Beyond Tribalism

The arc of God’s redemptive energy within creation is directed toward the reuniting of all things. His divine work is generative oneness and unity, harmony, and peace. This is no goal outside of God, but rather the realization of God’s own nature of oneness eventually being expressed in everything. What was created “out from God” is destined to return to be “in God.”

He made known to us the mystery of His will, according to His good pleasure, which He set forth in Him,regarding His plan of the fullness of the times, to bring all things together in Christ, things in the heavens and things on the earth. Ephesians 1:9-10

The destructive energy of evil, the corruption of what is good, and all forces that work in opposition to God are directed fundamentally at division, separation, fragmentation, and disunity. Human tribalism is what results when pride and ambition displace God, the source of all union, as portrayed in the Tower of Babel story.
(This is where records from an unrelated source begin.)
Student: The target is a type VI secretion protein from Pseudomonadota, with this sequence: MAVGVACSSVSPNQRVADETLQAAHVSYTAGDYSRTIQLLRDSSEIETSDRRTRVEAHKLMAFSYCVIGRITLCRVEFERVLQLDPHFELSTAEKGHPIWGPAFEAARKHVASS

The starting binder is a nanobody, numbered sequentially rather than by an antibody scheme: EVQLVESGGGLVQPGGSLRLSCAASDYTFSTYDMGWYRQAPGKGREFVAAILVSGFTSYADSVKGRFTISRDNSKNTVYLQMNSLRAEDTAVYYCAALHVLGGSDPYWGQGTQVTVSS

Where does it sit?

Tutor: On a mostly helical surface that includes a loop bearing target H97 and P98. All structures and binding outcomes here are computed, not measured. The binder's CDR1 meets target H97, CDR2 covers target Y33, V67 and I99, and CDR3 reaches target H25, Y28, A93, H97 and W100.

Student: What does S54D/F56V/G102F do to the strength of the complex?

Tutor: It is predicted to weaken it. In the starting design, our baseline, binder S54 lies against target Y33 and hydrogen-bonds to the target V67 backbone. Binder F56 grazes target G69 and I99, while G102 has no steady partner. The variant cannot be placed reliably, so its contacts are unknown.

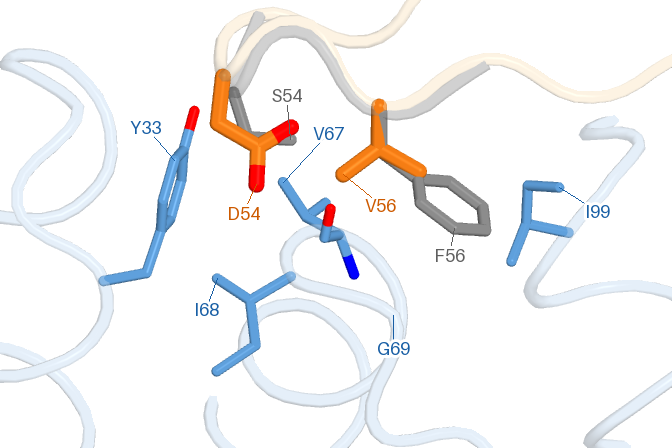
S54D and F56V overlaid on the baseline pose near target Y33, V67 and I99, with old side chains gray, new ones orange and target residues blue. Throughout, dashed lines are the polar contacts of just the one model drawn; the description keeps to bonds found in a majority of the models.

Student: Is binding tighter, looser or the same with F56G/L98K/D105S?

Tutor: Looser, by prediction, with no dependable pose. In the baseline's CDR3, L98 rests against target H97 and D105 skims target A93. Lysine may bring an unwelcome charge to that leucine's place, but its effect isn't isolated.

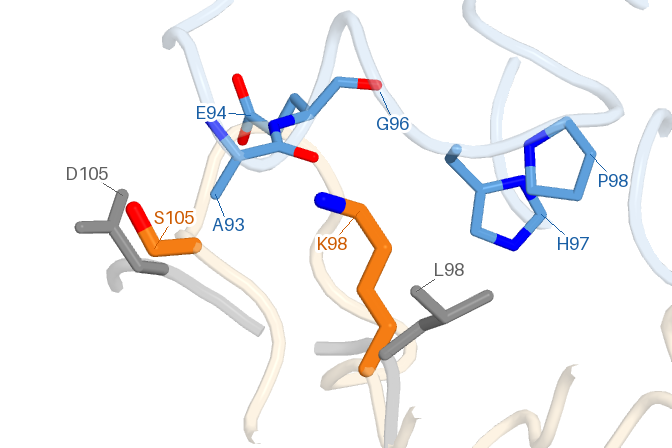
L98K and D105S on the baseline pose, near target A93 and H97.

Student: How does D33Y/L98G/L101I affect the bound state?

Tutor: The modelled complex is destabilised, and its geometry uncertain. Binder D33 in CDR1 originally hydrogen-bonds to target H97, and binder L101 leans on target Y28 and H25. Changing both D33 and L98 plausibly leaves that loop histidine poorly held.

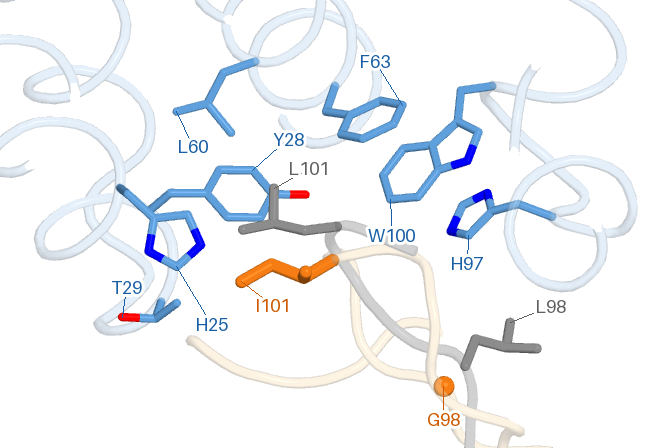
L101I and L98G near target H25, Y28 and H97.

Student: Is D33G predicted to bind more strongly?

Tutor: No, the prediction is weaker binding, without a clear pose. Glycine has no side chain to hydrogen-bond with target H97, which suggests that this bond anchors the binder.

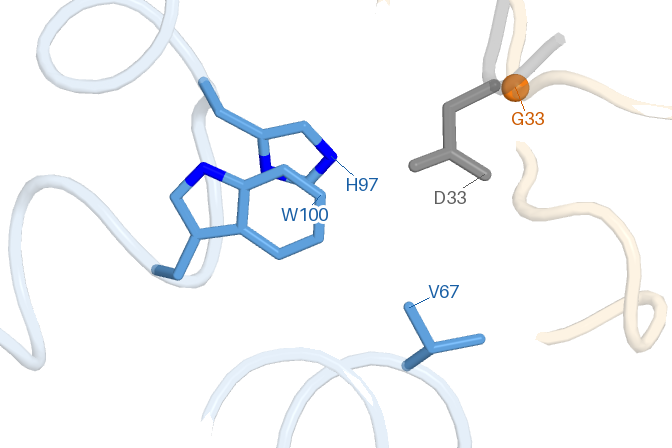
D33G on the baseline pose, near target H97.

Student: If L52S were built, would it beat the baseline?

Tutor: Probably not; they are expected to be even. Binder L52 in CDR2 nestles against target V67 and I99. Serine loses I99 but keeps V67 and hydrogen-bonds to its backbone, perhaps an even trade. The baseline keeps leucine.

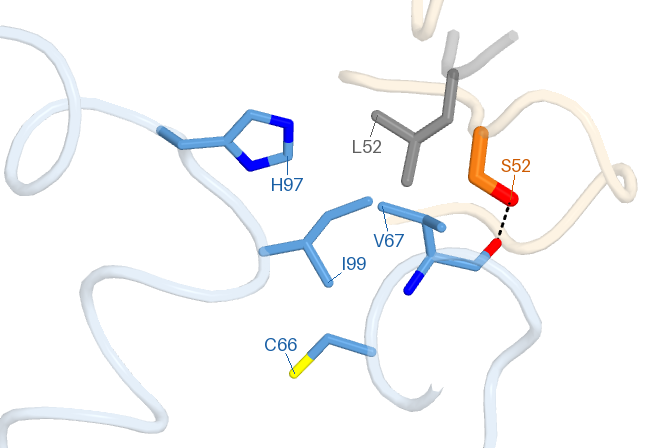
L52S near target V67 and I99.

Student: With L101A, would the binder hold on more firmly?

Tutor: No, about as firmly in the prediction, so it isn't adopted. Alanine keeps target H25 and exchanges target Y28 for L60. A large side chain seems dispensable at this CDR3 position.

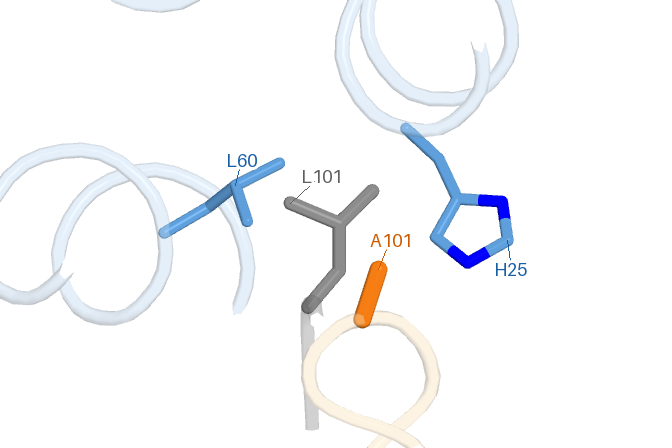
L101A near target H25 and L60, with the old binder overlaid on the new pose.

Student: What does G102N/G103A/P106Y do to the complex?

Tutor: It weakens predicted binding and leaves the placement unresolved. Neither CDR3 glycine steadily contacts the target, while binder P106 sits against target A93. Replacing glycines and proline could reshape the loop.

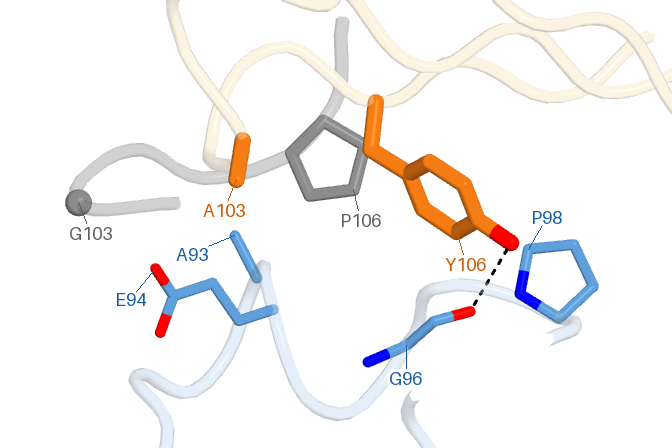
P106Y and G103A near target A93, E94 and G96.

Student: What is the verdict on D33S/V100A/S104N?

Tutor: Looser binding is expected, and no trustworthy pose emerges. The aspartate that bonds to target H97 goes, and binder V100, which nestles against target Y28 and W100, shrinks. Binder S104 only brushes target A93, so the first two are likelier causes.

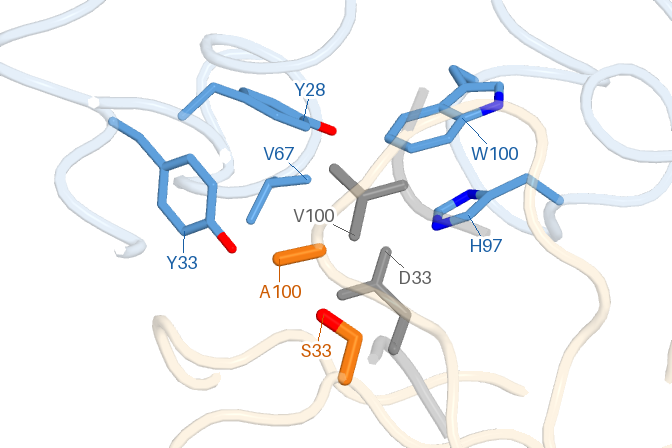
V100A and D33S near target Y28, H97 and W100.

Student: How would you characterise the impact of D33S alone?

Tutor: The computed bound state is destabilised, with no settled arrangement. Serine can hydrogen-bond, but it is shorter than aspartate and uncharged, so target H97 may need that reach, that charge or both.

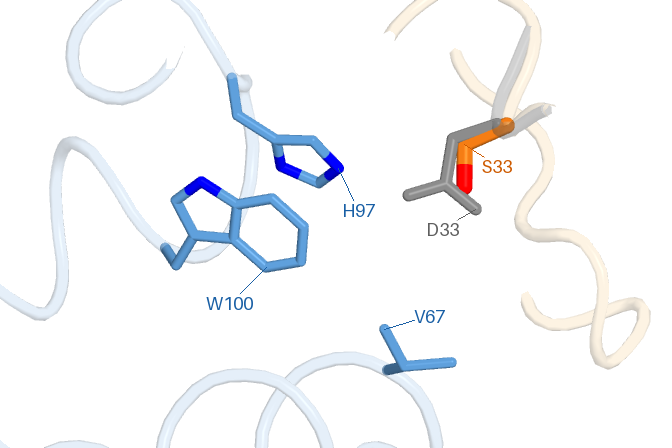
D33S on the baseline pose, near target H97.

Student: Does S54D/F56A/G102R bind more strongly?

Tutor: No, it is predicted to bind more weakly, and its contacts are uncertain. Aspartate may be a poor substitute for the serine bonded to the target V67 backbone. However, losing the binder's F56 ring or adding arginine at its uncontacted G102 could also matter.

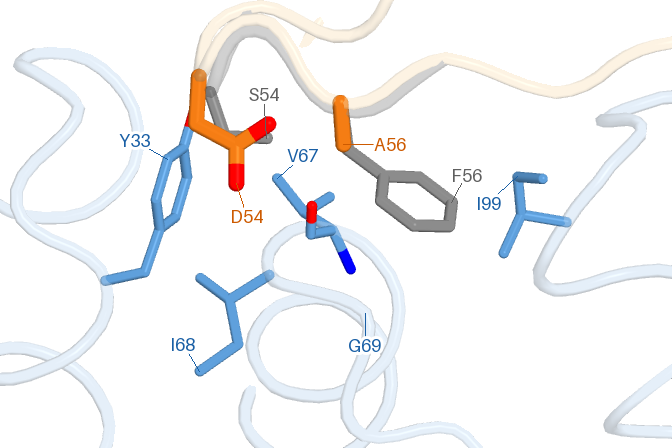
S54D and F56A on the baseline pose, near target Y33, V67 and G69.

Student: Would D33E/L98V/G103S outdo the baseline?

The forces at work in society right now, of separation, division, party loyalty, ideological conflict, the demonization of those unlike ourselves, and every dehumanizing portrayal of other groups of people, are the antithesis of God’s salvation. We need to recognize them as such.

There is no Jesus-honoring way to view others as less than ourselves, to justify for any reason their inhumane treatment, or to believe that we have no common bond in God with all. There is one human family, brought to be by God with astonishing diversity, and yet fundamental oneness. We have one Father. Paul is unambiguous.

For this reason, I bow my knees before the Father from whom every family in heaven and on earth derives its name. Ephesians 3:15

He made from one man every nation of mankind to live on all the face of the earth, having determined their appointed times and the boundaries of their habitation. Acts 17:26

We must consider that, perhaps unaware, we may hold tribal perspectives. Those divisions may be along various social differences, including race, sex, class, age, national origin, religious affiliation, and many other distinctives. But all such differences are irrelevant in light of our shared humanity from the Fatherhood of God. We are one humanity.

God’s love for the whole world, Christ’s death for all, and our ministry of reconciliation, which is the proclamation of God’s bringing everything together in Christ through his cross of self-offering love, makes it impossible to accept or foster any tribalism. Christians are those who see an innate oneness of all humanity through our bearing the image of God, despite any and all historical, cultural, social factors or differences of belief.

The ways we differ, which can be significant, are temporal and transitory, but the image of God is eternal. Christians are those for whom God, and God’s presence in our neighbor, supersedes infinitely whatever earthly dissimilarity there may be between ourselves and our neighbors.